An integrated approach to establishing a waste-to-resource supply chain within an industrial park was developed for CO₂ fixation, wastewater neutralization and product utilization using high-gravity carbonation (HiGCarb) process. Several alkaline wastes, such as steel slag and byproduct lime, were gathered for performance evaluation operated under various levels of reaction temperature, rotation speed, and liquid-to-solid (L/S) ratio. A high CO₂ capture efficiency (i.e., >95%) can be achieved via the HiGCarb process with a relatively short reaction time at ambient temperature and pressure. These alkaline wastes were found to be successfully carbonated with CO₂ in the high-gravity carbonation process, where calcite (CaCO₃) was identified as the main product.  In addition, the results indicated that the rates of metal ion leaching from the alkaline solid wastes can be prohibited by the high-gravity carbonation process. Moreover, blended cements containing 5%, 10% and 20% replacements of ordinary Portland cement with carbonated solid wastes were tested for compressive strength development and autoclave soundness.
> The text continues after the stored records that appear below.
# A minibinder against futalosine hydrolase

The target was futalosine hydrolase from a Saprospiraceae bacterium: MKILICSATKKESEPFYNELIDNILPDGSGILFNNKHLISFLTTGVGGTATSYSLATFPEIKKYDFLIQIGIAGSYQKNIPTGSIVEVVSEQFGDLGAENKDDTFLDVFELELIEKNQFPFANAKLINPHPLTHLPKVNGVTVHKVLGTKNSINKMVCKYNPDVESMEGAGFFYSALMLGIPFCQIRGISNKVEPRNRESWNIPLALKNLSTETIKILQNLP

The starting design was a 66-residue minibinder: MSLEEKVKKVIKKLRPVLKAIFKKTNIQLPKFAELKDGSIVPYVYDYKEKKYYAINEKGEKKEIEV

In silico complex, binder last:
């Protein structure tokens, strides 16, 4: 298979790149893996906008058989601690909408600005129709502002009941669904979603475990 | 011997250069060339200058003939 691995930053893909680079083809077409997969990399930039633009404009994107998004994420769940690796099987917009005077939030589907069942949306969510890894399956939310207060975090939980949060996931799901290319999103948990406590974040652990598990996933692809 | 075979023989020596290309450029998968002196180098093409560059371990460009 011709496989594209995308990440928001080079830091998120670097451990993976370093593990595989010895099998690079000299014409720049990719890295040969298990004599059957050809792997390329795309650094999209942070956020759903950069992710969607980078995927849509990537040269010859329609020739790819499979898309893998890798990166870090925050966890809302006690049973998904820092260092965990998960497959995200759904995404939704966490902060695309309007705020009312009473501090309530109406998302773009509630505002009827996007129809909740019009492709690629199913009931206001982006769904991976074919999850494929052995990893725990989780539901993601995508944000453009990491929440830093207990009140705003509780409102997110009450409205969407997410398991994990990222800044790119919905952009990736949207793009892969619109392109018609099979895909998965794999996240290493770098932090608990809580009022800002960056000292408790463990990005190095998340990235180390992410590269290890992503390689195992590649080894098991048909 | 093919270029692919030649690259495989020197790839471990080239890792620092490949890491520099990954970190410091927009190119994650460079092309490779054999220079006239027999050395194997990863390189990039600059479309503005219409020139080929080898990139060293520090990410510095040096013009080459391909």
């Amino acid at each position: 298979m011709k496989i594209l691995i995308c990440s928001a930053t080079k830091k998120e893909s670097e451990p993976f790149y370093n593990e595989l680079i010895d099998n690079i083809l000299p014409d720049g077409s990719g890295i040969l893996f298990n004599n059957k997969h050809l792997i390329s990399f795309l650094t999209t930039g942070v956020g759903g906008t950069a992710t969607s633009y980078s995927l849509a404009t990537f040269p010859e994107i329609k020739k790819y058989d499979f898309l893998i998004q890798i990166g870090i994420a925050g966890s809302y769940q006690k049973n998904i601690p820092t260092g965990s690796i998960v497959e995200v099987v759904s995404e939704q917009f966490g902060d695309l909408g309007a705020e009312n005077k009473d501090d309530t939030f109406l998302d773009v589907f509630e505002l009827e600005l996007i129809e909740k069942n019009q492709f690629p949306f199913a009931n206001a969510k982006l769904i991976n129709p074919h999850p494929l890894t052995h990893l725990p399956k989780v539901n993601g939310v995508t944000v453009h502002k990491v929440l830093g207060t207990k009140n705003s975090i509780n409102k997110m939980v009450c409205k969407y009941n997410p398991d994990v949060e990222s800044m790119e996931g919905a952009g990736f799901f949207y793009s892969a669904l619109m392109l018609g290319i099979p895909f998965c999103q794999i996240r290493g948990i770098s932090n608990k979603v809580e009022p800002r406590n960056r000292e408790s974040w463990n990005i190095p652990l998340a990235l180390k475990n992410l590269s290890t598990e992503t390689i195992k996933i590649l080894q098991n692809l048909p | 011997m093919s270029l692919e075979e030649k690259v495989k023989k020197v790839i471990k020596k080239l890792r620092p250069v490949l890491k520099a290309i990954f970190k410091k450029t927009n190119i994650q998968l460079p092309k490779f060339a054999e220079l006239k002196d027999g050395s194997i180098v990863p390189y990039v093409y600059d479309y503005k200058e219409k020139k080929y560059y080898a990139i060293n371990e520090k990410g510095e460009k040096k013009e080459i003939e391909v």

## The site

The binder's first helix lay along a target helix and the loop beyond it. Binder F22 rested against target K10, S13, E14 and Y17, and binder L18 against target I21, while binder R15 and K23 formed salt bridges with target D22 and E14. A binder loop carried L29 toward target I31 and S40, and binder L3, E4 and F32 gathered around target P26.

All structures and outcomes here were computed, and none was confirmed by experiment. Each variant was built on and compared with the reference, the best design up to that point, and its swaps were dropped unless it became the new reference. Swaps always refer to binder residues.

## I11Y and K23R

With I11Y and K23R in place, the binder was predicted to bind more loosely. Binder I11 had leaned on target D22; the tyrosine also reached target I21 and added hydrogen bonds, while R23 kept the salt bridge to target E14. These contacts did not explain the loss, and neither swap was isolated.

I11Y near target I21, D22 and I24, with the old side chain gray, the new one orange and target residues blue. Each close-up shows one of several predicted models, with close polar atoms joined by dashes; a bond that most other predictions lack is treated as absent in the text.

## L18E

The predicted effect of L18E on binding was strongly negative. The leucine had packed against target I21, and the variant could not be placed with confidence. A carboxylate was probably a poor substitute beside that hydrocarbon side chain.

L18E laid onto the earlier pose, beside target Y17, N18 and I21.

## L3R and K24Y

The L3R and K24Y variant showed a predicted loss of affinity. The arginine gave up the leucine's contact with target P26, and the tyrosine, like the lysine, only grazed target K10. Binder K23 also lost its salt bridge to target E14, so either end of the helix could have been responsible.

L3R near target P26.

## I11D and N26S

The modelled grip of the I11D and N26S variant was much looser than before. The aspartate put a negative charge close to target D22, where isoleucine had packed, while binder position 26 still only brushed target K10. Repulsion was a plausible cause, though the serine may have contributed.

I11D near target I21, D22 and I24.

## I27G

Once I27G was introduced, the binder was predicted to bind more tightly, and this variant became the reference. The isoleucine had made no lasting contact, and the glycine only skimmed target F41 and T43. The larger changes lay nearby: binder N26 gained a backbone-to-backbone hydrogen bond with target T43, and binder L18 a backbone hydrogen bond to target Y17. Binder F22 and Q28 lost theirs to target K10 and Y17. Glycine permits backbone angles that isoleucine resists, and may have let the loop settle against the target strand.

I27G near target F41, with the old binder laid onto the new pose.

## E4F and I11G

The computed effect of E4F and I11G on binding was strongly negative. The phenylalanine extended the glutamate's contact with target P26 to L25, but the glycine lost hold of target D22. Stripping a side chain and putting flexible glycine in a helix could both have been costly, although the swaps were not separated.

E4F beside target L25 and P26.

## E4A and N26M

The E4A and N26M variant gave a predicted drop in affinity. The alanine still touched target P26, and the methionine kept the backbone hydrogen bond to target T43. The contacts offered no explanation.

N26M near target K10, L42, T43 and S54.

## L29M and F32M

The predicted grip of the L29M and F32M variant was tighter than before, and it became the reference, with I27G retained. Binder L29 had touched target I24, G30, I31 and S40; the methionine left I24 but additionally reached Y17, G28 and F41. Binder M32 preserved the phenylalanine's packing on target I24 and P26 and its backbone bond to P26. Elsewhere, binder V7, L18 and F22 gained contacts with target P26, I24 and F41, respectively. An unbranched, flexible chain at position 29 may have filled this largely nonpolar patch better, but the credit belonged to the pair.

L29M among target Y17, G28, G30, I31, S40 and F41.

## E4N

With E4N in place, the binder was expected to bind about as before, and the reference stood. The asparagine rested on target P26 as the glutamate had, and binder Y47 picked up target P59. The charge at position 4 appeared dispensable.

The mortars were casted into 50 mm × 50 mm × 50 mm molds, and then tested at 3, 7 and 28 days. Since the carbonated product can be used as supplementary cementitious materials, CO₂ emissions from the cement industry can be avoided if a green waste-to-resource supply chain between the petrochemical and cement industries is established. It suggests that an integrated approach to the proper treatment of alkaline wastes that permanently fixes CO₂ from industries while producing valuable supplementary cementitious materials for the cement industry can be achieved via the HiGCarb process.